# Matcher Rust Implement C FFI bindings
## Overview
A high-performance matcher designed to solve **LOGICAL** and **TEXT VARIATIONS** problems in word matching, implemented in Rust.
## Installation
### Build from source
```shell
git clone https://github.com/Lips7/Matcher.git
```
Then you should find the `libmatcher_c.so`/`libmatcher_c.dylib`/`matcher_c.dll` in the `target/release` directory.
### Install pre-built binary
Visit the [release page](https://github.com/Lips7/Matcher/releases) to download the pre-built binary.
## Python usage example
```Python
import json
from cffi import FFI
from extension_types import MatchTableType, ProcessType, MatchTable
## define ffi
ffi = FFI()
ffi.cdef(open("./matcher_c.h", "r", encoding="utf-8").read())
lib = ffi.dlopen("./matcher_c.so")
# init matcher
matcher = lib.init_matcher(
json.dumps({
1: [
MatchTable(
table_id=1,
match_table_type=MatchTableType.Simple(
process_type=ProcessType.MatchNone
),
word_list=["hello,world", "hello", "world"],
exemption_process_type=ProcessType.MatchNone,
exemption_word_list=[],
)
]
}).encode()
)
# check is match
lib.matcher_is_match(matcher, "hello".encode("utf-8")) # True
# match as list
res = lib.matcher_process_as_string(matcher, "hello,world".encode("utf-8"))

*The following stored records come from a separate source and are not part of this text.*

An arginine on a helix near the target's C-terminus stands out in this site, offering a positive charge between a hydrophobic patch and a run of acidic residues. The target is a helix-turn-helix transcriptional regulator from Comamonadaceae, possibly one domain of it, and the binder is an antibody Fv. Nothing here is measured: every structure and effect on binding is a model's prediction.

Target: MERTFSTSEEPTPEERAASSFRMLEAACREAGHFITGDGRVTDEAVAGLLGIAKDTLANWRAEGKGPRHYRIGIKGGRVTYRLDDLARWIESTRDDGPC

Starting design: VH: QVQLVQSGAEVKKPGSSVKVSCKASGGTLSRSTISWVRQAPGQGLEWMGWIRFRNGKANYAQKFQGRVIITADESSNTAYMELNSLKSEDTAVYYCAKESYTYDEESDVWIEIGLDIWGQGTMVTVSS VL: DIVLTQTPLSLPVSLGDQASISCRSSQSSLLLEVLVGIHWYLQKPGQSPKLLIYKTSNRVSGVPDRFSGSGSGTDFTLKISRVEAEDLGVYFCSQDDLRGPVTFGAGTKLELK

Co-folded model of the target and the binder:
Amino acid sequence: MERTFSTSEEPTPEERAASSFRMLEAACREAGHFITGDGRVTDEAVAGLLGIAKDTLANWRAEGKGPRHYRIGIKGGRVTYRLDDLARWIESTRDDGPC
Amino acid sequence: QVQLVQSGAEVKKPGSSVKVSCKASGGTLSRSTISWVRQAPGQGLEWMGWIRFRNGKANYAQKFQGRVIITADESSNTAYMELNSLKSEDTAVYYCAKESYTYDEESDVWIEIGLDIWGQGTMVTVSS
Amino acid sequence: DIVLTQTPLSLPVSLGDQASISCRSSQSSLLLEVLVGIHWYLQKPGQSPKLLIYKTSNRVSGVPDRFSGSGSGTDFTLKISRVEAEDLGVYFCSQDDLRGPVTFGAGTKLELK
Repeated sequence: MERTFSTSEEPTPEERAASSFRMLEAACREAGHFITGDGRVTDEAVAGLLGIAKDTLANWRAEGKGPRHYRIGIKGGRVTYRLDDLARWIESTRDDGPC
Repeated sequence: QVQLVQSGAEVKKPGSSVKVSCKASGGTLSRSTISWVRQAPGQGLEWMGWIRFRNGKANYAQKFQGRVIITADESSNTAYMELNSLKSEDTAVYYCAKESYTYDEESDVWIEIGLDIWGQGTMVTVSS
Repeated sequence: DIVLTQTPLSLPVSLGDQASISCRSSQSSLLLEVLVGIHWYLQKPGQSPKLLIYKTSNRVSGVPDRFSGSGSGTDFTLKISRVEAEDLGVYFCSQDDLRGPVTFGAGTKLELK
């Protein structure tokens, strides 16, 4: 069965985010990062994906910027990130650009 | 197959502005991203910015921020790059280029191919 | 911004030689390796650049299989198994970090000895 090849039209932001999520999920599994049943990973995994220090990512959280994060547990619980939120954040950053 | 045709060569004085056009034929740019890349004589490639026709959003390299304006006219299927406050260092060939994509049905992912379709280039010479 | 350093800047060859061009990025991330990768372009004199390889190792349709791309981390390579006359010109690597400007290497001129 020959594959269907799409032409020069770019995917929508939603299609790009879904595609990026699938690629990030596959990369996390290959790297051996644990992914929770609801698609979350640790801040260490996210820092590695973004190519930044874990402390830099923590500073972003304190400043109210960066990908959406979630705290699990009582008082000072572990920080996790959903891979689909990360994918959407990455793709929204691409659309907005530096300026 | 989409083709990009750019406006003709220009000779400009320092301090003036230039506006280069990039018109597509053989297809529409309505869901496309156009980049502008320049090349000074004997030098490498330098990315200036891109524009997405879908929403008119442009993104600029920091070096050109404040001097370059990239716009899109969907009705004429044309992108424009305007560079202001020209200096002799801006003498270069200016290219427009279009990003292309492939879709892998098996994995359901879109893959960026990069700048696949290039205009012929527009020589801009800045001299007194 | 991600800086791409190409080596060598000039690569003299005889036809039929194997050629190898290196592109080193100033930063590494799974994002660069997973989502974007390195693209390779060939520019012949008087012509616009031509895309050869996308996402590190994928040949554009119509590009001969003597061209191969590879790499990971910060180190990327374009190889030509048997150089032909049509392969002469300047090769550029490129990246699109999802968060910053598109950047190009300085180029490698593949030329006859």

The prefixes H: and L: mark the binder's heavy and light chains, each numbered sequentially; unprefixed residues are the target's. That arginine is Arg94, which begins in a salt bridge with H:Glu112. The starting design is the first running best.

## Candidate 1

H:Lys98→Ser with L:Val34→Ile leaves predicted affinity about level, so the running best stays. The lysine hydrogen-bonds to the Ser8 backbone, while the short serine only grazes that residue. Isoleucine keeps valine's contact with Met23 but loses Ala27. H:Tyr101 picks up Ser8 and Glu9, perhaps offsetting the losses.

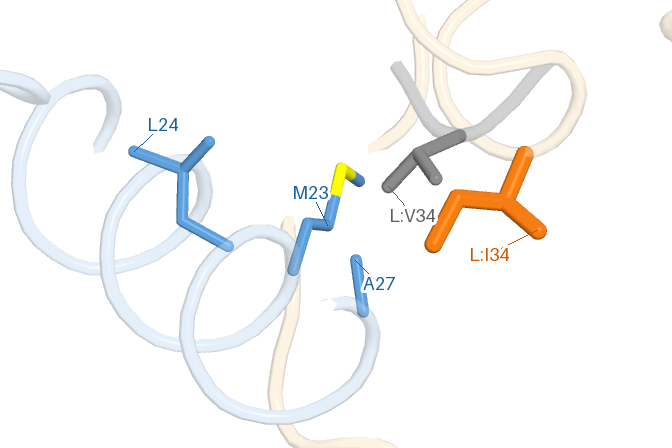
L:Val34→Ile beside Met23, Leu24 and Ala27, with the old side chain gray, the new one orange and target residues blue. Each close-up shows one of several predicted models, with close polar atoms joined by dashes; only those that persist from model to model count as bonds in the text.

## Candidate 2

print(ffi.string(res).decode("utf-8"))
# [{"match_id":1,"table_id":1,"word_id":0,"word":"hello,world","similarity":1.0},{"match_id":1,"table_id":1,"word_id":1,"word":"hello","similarity":1.0},{"match_id":1,"table_id":1,"word_id":2,"word":"world","similarity":1.0}]
lib.drop_string(res)
# match as dict
res = lib.matcher_word_match_as_string(matcher, "hello,world".encode("utf-8"))

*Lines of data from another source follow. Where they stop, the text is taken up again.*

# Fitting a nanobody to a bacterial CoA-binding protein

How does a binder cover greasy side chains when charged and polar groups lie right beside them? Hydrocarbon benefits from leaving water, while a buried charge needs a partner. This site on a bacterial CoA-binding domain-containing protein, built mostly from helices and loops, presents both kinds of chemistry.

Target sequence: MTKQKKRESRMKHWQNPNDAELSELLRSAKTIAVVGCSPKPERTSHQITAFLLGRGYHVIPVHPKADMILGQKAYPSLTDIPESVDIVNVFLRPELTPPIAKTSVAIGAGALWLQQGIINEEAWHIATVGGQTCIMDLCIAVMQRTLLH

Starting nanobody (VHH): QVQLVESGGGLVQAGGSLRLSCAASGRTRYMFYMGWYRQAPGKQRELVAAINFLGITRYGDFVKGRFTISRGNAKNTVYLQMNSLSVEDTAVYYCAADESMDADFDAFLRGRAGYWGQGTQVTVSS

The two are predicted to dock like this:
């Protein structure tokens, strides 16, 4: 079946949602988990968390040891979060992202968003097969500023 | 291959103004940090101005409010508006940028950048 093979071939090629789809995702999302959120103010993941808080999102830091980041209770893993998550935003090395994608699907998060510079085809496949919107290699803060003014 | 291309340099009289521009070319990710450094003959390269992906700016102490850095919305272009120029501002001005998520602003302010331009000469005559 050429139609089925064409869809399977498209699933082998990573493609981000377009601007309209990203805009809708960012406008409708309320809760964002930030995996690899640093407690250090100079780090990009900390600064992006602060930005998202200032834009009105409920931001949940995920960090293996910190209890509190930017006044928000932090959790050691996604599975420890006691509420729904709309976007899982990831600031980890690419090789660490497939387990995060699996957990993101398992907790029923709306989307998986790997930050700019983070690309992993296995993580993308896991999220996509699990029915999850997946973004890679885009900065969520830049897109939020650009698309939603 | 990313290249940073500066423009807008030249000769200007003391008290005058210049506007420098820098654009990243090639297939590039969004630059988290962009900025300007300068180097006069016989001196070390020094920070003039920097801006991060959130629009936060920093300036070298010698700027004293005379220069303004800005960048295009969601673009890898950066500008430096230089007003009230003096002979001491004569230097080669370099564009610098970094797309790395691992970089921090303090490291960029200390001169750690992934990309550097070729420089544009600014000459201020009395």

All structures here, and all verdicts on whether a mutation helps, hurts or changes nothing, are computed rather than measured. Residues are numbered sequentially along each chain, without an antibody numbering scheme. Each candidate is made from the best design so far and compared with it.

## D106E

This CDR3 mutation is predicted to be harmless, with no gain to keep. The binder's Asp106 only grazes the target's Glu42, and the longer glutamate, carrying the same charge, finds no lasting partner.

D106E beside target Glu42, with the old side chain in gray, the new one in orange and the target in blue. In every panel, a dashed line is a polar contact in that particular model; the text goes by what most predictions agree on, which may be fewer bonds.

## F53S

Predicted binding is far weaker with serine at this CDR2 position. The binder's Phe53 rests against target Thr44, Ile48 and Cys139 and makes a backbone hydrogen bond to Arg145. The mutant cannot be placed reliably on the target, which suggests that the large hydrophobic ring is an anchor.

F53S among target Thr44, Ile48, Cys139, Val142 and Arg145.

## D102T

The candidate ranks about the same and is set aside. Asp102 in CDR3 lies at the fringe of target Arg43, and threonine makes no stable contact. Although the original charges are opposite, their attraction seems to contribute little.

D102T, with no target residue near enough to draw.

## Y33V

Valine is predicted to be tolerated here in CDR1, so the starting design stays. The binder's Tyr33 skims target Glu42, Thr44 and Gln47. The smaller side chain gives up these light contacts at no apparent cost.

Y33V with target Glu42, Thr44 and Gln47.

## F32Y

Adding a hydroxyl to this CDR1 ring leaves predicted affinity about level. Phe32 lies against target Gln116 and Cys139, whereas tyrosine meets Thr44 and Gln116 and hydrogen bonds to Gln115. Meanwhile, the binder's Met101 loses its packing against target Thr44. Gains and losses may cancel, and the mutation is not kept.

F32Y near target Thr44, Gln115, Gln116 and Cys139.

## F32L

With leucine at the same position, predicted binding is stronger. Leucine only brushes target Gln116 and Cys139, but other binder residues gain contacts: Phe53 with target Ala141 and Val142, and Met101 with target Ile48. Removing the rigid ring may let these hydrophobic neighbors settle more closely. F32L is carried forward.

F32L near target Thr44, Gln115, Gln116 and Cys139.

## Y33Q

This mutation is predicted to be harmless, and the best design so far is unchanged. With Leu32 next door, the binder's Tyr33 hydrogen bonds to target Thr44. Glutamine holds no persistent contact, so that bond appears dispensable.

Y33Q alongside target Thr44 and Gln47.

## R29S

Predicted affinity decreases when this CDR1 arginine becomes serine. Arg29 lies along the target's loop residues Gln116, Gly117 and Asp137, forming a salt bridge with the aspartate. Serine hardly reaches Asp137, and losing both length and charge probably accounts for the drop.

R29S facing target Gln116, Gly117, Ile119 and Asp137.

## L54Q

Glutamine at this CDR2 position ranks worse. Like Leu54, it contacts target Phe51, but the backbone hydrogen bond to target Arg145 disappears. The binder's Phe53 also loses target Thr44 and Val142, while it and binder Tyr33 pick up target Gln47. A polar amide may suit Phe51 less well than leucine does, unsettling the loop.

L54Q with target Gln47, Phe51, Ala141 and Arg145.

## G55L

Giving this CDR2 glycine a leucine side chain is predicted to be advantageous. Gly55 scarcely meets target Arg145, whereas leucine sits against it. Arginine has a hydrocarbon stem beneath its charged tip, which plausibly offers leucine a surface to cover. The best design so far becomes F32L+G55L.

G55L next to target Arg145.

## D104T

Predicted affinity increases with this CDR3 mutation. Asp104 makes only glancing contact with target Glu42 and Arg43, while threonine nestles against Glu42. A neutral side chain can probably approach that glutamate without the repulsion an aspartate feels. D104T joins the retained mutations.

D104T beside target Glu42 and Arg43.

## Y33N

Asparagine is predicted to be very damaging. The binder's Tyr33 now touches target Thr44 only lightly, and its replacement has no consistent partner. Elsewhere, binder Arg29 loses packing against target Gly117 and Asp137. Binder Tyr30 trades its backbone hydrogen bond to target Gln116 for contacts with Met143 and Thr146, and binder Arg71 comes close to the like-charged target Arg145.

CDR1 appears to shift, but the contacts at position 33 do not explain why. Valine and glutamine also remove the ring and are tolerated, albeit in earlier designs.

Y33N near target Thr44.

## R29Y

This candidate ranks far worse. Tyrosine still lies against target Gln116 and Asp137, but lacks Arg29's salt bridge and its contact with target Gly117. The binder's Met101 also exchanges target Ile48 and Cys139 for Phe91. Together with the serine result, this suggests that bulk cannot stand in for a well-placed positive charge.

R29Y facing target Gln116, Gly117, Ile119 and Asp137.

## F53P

print(ffi.string(res).decode("utf-8"))
# {"1":[{"match_id":1,"table_id":1,"word_id":0,"word":"hello,world","similarity":1.0},{"match_id":1,"table_id":1,"word_id":1,"word":"hello","similarity":1.0},{"match_id":1,"table_id":1,"word_id":2,"word":"world","similarity":1.0}]}
lib.drop_string(res)
# drop matcher
lib.drop_matcher(matcher)
# init simple matcher
simple_matcher = lib.init_simple_matcher(
json.dumps(({
ProcessType.MatchFanjianDeleteNormalize | ProcessType.MatchPinYinChar: {
1: "妳好&世界",
2: "hello",
}
})).encode()
)
# check is match
lib.simple_matcher_is_match(simple_matcher, "你好世界".encode("utf-8")) # True
# match as list
res = lib.simple_matcher_process_as_string(
simple_matcher, "nihaoshijie!hello!world!".encode("utf-8")
)
print(ffi.string(res).decode("utf-8"))
# [{"word_id":1,"word":"妳好&世界"},{"word_id":2,"word":"hello"}]
lib.drop_string(res)
# drop simple matcher
lib.drop_simple_matcher(simple_matcher)
```
## Important Notes
1. The [extension_types.py](./extension_types.py) is not required, you can use the dynamic library directly.
2. Always call `drop_matcher`, `drop_simple_matcher`, and `drop_string` after initializing and processing to avoid memory leaks.